What At Large is NOT is an accountability mechanism - which is what the whole ICANN members/voting system was supposed to be. When creating ICANN, everyone involved (except, of course, for the people who were helicoptered onto the interim Board) thought it was absolutely crazy to create a powerful global institution without a membership to which the organization could be held accountable.

If you look at California public benefit corporation law, it is all about how these corporations should be held accountable to their members. The current form of At Large was devised as an ESCAPE from that.

The idea that At large is a form of global participation and (more importantly) global accountability is just not defensible; many of the people in ALAC, far from holding the Board accountable, are trying very hard to get onto the board and are very interested in ingratiating themselves to the Board and to GAC. Their incentives are to rise up the organizational ladder, not to keep ICANN accountable.

The point about voting is that it gives each individual the right to express _their own_ preference, and it makes that preference count, in the aggregate, in a very clearly measured way. The organizational pyramid that Alejandro helped to create, in contrast, pretends that 3 people represent an entire world region - and one of those people is not even selected by people in that region, but by a Nominating Committee which the ALAC itself selects!
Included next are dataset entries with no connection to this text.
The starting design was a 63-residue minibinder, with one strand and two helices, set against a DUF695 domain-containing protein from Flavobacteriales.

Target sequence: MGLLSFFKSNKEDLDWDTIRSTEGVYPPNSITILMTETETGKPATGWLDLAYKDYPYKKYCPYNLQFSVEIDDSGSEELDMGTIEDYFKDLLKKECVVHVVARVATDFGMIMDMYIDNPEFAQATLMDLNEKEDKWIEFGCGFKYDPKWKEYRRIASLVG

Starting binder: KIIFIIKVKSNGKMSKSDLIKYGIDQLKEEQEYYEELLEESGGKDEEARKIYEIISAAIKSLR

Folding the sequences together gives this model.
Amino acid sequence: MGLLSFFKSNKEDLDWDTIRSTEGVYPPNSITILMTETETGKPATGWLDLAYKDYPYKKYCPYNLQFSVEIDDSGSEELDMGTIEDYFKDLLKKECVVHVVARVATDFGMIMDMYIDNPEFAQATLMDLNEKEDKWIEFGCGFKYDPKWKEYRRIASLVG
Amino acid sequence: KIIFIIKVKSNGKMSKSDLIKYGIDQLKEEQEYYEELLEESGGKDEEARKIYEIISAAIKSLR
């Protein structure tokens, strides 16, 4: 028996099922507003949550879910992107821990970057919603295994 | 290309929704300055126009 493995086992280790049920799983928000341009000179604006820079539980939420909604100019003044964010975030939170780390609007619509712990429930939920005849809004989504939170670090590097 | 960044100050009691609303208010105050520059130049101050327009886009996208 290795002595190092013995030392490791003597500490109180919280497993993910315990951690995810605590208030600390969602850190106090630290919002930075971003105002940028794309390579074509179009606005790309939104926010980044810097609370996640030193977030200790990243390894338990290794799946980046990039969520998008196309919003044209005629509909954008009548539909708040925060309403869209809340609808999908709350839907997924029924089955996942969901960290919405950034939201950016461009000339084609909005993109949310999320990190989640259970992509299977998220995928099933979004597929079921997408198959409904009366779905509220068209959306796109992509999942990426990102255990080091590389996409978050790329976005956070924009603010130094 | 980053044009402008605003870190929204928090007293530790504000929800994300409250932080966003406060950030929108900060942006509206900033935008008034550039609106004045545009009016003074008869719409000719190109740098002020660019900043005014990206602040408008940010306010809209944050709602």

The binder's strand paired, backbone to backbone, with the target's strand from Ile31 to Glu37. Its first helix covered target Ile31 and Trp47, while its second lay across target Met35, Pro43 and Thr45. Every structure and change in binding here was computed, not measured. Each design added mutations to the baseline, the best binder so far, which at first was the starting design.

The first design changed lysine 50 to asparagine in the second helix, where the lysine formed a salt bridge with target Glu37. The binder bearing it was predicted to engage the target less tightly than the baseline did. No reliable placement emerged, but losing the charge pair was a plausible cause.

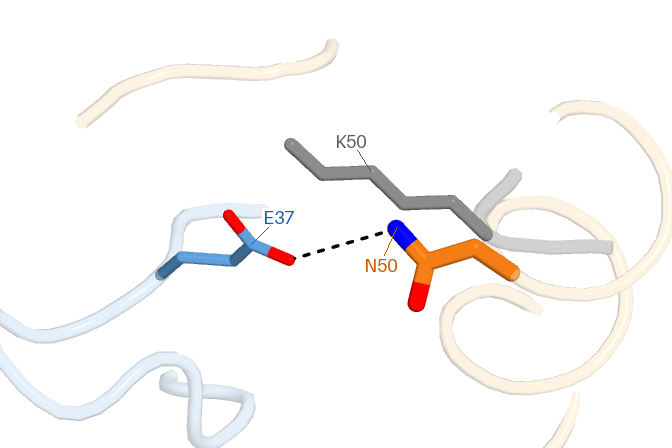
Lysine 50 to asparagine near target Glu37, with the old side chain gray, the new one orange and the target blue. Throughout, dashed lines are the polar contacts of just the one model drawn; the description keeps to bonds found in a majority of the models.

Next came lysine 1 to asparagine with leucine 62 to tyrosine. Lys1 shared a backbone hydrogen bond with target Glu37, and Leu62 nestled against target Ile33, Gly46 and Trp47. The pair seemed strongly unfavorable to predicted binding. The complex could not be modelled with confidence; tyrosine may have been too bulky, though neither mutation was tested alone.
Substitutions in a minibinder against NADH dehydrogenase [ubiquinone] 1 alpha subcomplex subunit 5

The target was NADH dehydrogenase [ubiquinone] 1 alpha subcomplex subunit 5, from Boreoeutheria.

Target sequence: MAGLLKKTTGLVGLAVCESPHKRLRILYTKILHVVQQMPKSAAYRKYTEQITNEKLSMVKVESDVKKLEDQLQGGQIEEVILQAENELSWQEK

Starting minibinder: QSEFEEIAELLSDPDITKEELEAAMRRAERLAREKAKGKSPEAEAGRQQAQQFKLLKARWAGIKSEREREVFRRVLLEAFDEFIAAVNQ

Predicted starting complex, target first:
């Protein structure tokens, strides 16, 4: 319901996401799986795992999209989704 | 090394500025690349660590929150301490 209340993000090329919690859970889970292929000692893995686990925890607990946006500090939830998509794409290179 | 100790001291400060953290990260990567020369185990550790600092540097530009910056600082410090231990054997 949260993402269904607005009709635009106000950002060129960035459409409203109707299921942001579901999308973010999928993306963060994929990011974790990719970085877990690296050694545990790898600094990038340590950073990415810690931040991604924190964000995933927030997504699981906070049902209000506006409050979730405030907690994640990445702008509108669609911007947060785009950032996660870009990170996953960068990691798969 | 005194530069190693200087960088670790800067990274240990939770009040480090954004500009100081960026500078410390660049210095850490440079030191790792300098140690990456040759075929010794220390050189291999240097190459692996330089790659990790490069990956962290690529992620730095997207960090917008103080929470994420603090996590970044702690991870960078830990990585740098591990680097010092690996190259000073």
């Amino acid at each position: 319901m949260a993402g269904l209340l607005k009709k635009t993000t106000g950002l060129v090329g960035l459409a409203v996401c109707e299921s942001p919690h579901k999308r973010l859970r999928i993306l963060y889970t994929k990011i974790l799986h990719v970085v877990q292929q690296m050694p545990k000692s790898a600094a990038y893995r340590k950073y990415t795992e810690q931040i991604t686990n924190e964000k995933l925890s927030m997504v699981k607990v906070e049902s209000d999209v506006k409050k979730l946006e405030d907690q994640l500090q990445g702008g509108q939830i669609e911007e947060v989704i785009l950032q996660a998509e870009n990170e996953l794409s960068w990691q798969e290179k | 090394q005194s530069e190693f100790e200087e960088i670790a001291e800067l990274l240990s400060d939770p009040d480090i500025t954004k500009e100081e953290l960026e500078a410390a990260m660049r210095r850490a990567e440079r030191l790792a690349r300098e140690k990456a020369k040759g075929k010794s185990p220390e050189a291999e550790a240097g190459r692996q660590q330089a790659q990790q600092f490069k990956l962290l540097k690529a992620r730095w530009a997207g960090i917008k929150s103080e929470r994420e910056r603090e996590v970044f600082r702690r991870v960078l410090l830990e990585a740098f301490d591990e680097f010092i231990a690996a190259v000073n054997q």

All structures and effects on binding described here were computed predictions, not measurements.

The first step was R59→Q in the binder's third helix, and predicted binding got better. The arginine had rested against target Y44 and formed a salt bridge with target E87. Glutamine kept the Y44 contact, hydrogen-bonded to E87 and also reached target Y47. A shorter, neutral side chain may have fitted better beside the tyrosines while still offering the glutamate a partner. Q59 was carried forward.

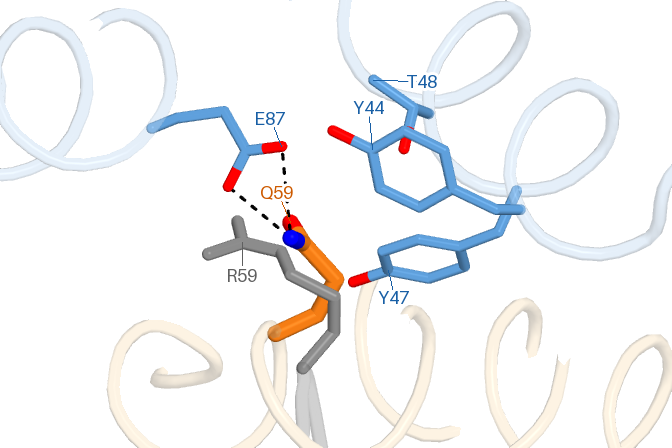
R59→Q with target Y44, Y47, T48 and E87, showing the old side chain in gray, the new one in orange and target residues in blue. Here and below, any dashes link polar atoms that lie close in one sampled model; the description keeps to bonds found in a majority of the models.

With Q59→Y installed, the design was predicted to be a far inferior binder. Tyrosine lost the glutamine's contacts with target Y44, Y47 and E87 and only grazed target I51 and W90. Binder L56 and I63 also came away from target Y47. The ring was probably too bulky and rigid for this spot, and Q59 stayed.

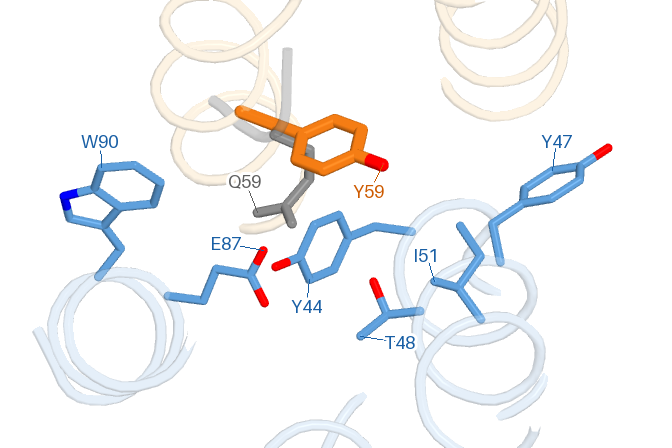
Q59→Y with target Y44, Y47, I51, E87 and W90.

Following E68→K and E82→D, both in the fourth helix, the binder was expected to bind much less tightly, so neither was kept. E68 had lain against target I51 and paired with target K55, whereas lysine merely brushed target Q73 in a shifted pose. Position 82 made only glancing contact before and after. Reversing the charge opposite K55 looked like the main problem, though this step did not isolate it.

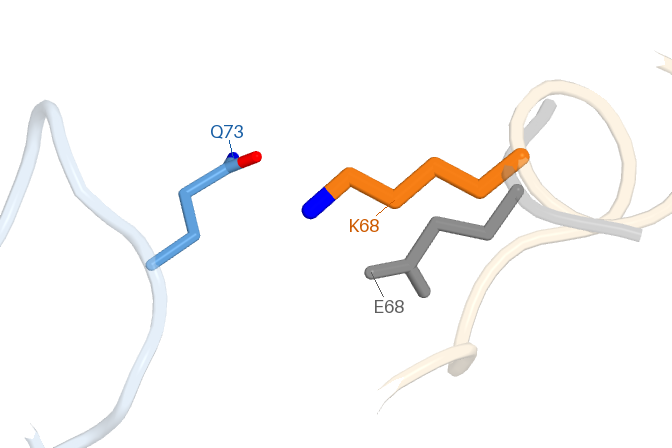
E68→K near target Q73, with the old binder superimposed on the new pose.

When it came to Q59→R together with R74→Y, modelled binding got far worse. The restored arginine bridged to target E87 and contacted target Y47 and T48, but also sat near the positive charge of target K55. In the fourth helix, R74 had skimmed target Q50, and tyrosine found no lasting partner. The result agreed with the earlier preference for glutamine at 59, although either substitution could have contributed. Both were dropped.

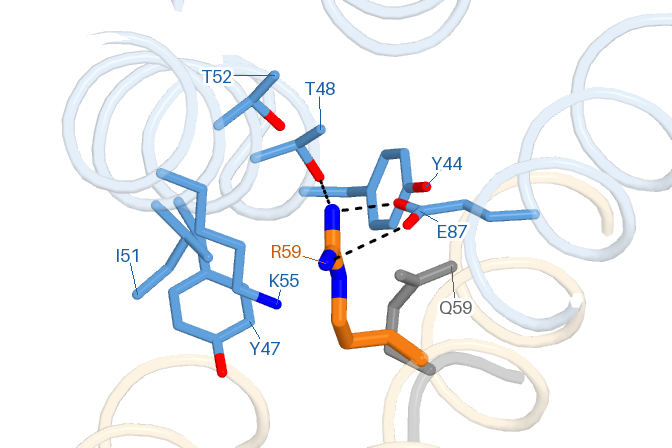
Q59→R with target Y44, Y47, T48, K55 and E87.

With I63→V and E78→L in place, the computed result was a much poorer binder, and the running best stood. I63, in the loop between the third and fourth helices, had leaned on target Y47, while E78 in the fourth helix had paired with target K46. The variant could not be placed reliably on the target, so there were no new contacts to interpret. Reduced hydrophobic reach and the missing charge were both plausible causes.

Alejandro's contrast of the admitted but fixable flaws of an election does not include any real analysis of the very obvious and fundamentally unfixable flaws in an organizational pyramid scheme that is the At Large.

--MM


> -----Original Message-----
> From: apeake at gmail.com [mailto:apeake at gmail.com] On Behalf Of Adam
> Peake
> Sent: Tuesday, September 04, 2012 2:40 AM
> To: governance at lists.igcaucus.org
> Subject: Re: [governance] ICANN stumbling on a hornet nest
>
> Anyone interested in some history of the at large election might look here:
>
> A one page summary
> <http://web.archive.org/web/20030627132419/http://www.naisproject.org/
> report/final/010907abstract.shtml>
>
> and reports:
>
> http://web.archive.org/web/20030621172016/http://www.naisproject.org/r
> eport/final/execsummaryA4.pdf
>
> http://web.archive.org/web/20030621172016/http://www.naisproject.org/r
> eport/final/naisreportUSLetter.pdf
>
> At the time, I thought the problems were fixable and ICANN should have
> tried a second round, a lot of the problems would not have been hard
> to fix.  Now I'm much less sure, I think an annual election would be a
> massive distraction for the organization and volunteers who already
> have too little time.  But should not be discounted.  A new study as a
> new ATRT round starts might be useful.